◆ **WHAT THE TASK REQUIRES**
Beginning with the first line of the material, set down each line exactly as written, up to and including the line with "The starting minibinder".

··· DATA SHOWN ···

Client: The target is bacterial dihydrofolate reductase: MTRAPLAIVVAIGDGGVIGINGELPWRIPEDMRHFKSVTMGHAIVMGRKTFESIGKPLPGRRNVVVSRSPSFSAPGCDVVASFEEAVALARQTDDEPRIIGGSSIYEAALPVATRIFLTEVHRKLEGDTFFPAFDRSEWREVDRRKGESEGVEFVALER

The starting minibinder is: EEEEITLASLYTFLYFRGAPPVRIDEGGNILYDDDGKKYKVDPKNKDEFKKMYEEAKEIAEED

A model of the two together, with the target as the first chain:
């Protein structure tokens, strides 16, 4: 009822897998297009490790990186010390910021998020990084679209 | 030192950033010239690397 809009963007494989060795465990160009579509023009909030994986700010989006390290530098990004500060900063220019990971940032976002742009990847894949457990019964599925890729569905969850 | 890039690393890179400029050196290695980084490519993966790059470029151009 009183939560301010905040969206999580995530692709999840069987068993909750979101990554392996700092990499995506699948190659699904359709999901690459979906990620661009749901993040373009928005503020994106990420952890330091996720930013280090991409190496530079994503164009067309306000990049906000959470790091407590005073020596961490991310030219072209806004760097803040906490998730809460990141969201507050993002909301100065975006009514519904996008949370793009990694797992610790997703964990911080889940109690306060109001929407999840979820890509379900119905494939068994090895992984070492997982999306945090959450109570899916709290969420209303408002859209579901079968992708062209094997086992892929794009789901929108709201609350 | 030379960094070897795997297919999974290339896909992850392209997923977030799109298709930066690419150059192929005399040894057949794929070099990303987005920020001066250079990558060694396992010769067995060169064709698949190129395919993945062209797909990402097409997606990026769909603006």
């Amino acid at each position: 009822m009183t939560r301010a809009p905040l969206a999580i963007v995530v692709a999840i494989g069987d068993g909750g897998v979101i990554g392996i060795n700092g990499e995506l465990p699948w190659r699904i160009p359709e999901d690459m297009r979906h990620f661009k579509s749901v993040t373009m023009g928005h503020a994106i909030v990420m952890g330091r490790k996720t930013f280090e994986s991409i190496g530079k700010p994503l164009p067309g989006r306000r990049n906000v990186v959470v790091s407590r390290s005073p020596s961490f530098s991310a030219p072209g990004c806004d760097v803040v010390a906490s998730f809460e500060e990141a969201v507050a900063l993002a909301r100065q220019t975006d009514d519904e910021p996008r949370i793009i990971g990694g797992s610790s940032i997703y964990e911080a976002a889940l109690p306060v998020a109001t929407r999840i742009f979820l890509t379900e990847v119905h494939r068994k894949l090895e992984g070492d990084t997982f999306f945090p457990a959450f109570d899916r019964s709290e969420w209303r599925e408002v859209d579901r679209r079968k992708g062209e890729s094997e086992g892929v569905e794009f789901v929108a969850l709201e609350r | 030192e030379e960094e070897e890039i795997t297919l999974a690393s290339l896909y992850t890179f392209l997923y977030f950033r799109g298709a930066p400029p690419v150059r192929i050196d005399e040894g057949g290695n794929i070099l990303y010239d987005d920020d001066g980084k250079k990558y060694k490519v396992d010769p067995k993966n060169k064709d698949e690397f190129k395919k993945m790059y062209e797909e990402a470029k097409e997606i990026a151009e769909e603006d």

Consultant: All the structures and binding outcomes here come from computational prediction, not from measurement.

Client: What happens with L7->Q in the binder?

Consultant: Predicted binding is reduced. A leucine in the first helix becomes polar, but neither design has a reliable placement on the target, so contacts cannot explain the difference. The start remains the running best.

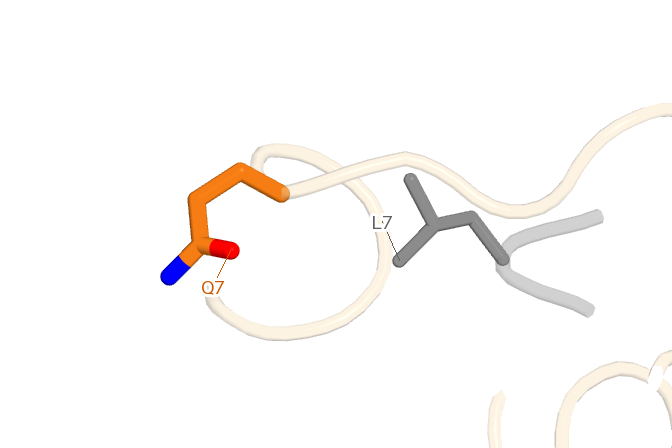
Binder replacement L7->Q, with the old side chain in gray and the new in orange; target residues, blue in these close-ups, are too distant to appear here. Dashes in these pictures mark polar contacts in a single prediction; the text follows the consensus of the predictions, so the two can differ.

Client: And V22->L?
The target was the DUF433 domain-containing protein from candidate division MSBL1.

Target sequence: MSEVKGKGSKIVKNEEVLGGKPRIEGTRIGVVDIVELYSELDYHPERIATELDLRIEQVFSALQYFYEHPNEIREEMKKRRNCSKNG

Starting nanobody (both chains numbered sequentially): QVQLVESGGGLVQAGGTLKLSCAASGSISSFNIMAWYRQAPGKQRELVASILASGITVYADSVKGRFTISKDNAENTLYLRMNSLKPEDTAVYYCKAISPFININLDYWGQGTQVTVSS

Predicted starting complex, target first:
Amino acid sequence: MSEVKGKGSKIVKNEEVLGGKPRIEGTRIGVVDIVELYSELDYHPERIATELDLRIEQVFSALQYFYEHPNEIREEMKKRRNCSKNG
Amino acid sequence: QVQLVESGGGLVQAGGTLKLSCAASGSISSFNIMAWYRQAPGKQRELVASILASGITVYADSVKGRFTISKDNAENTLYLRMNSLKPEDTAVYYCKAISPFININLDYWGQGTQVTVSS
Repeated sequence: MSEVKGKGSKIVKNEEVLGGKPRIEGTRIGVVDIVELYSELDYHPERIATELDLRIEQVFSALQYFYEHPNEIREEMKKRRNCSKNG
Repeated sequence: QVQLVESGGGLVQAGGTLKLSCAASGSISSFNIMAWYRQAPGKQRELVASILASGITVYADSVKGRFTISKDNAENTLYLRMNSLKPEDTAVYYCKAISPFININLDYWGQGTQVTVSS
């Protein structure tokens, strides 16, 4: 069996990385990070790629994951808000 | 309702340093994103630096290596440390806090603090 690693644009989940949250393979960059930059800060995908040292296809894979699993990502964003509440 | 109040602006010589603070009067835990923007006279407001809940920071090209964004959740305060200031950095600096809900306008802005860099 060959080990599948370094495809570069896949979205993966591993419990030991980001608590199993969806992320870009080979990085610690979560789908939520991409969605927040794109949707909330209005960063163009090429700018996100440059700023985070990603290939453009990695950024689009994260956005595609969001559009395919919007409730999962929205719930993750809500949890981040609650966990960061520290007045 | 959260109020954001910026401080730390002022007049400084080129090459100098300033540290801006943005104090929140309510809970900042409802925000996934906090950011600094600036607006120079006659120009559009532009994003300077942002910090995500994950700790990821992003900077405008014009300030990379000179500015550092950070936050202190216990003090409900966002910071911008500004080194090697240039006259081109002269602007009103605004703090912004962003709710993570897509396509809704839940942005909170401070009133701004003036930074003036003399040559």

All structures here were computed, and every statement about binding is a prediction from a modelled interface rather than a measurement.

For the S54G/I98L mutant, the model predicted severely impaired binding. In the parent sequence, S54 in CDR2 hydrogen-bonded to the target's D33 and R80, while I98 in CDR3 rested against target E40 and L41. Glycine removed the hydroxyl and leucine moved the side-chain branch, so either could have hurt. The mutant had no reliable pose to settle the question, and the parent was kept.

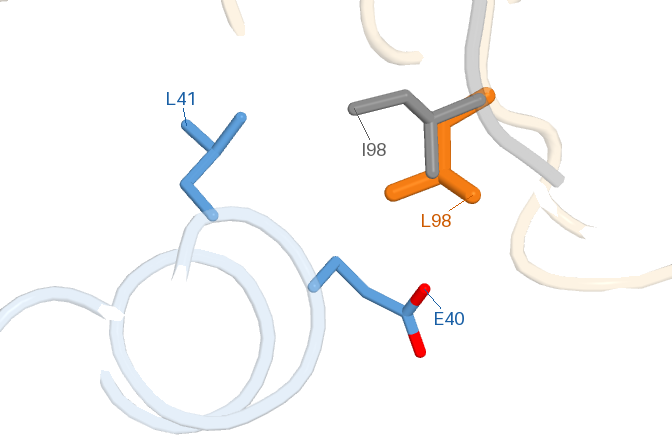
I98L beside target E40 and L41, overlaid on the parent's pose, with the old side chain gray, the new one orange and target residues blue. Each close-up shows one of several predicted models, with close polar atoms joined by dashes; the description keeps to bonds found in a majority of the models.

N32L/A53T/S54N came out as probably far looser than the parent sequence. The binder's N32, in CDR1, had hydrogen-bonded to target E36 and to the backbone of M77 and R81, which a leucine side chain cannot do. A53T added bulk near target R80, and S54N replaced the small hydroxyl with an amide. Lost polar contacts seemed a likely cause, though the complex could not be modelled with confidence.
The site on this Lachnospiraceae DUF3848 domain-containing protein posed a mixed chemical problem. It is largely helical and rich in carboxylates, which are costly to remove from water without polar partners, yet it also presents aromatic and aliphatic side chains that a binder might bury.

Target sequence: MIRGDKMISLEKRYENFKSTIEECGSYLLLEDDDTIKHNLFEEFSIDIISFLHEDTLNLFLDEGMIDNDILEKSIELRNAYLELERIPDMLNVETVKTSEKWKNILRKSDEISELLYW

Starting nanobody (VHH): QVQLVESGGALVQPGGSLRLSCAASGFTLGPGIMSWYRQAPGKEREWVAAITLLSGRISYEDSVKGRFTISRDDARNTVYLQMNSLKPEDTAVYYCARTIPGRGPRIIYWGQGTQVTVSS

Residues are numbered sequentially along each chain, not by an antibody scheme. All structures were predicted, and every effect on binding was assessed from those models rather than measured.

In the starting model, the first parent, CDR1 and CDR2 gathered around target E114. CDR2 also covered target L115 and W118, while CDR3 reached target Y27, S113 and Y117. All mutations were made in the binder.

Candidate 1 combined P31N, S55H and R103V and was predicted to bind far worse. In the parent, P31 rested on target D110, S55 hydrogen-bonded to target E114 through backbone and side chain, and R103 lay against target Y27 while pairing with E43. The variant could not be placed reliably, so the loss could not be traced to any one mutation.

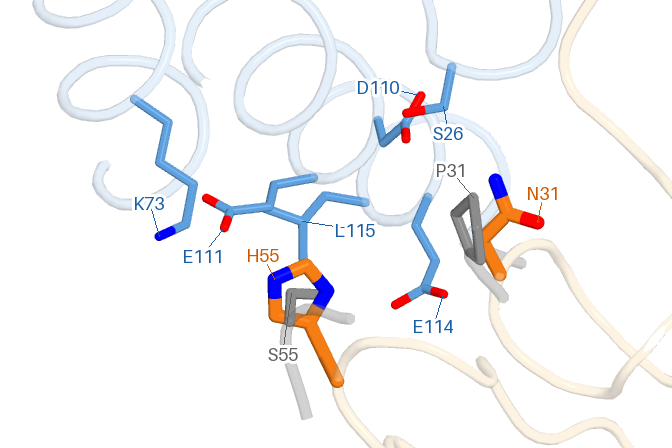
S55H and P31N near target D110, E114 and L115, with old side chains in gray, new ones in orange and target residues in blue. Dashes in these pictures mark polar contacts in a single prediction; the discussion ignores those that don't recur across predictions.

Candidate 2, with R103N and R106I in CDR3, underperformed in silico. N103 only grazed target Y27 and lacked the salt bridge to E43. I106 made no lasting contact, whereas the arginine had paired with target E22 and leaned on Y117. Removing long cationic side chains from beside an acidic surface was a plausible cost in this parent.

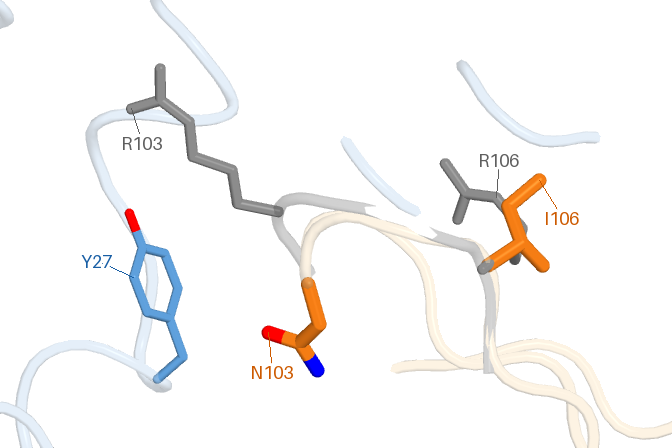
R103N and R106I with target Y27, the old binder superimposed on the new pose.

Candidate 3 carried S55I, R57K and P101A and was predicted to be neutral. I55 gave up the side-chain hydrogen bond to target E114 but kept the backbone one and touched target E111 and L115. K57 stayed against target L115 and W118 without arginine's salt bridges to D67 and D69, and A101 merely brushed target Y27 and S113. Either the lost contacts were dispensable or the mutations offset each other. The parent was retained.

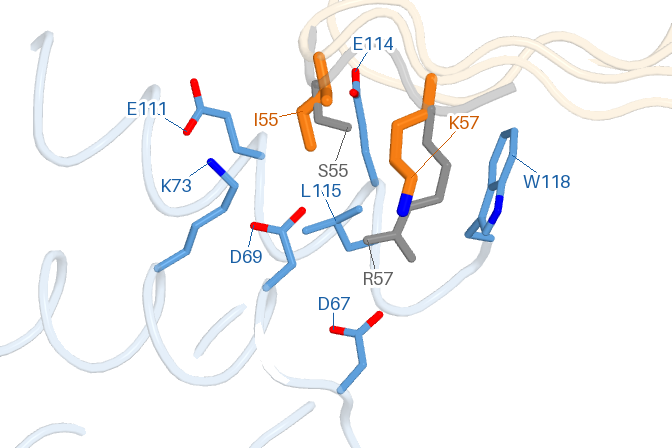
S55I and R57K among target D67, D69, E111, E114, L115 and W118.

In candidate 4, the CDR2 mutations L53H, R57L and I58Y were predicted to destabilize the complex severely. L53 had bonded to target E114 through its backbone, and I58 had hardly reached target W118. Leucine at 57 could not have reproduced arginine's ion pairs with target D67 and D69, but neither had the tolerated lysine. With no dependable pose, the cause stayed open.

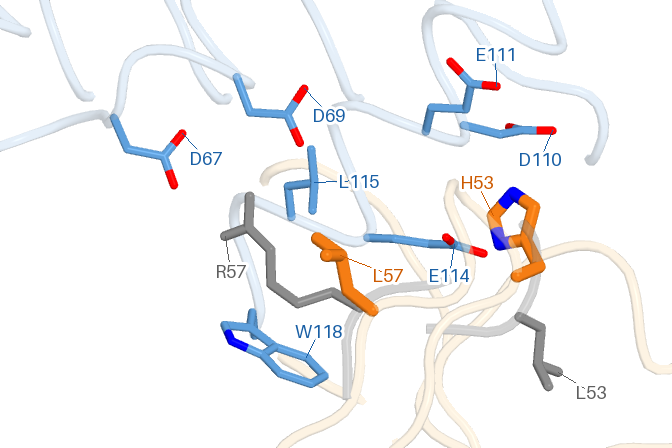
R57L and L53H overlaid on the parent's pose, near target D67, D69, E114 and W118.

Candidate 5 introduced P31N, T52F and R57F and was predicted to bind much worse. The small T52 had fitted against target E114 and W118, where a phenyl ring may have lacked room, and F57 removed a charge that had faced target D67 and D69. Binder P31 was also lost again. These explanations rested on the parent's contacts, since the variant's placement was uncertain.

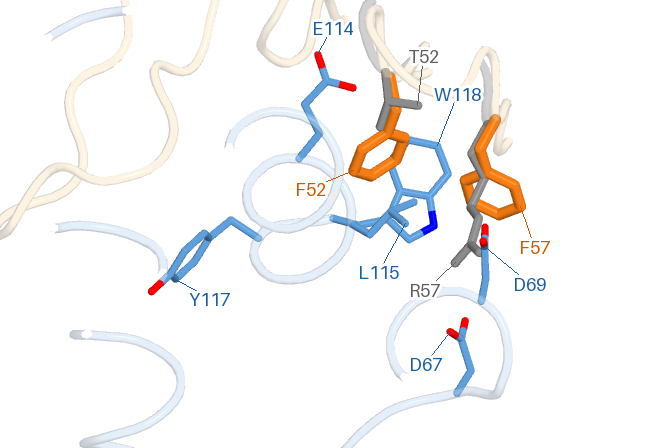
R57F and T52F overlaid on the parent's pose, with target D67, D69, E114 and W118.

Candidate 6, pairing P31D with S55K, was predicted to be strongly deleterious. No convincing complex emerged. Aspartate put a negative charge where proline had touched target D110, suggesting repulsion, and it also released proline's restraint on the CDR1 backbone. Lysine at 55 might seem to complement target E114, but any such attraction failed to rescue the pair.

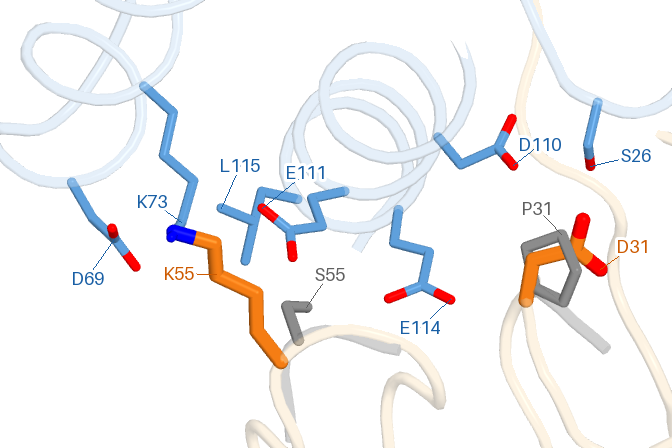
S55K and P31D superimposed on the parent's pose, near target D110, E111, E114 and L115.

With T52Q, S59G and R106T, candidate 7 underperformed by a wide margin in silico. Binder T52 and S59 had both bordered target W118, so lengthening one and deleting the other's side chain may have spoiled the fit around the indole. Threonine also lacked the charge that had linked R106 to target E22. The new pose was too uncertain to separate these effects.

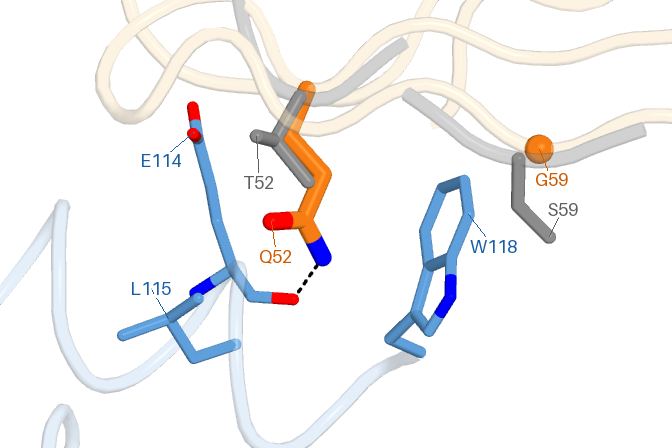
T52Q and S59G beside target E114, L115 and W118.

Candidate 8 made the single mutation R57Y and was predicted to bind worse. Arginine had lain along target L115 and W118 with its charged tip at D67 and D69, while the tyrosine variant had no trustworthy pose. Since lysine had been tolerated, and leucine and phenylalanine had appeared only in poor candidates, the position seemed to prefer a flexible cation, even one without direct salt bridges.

···

◆ **EXERCISE OUTPUT**
Client: The target is bacterial dihydrofolate reductase: MTRAPLAIVVAIGDGGVIGINGELPWRIPEDMRHFKSVTMGHAIVMGRKTFESIGKPLPGRRNVVVSRSPSFSAPGCDVVASFEEAVALARQTDDEPRIIGGSSIYEAALPVATRIFLTEVHRKLEGDTFFPAFDRSEWREVDRRKGESEGVEFVALER

The starting minibinder is: EEEEITLASLYTFLYFRGAPPVRIDEGGNILYDDDGKKYKVDPKNKDEFKKMYEEAKEIAEED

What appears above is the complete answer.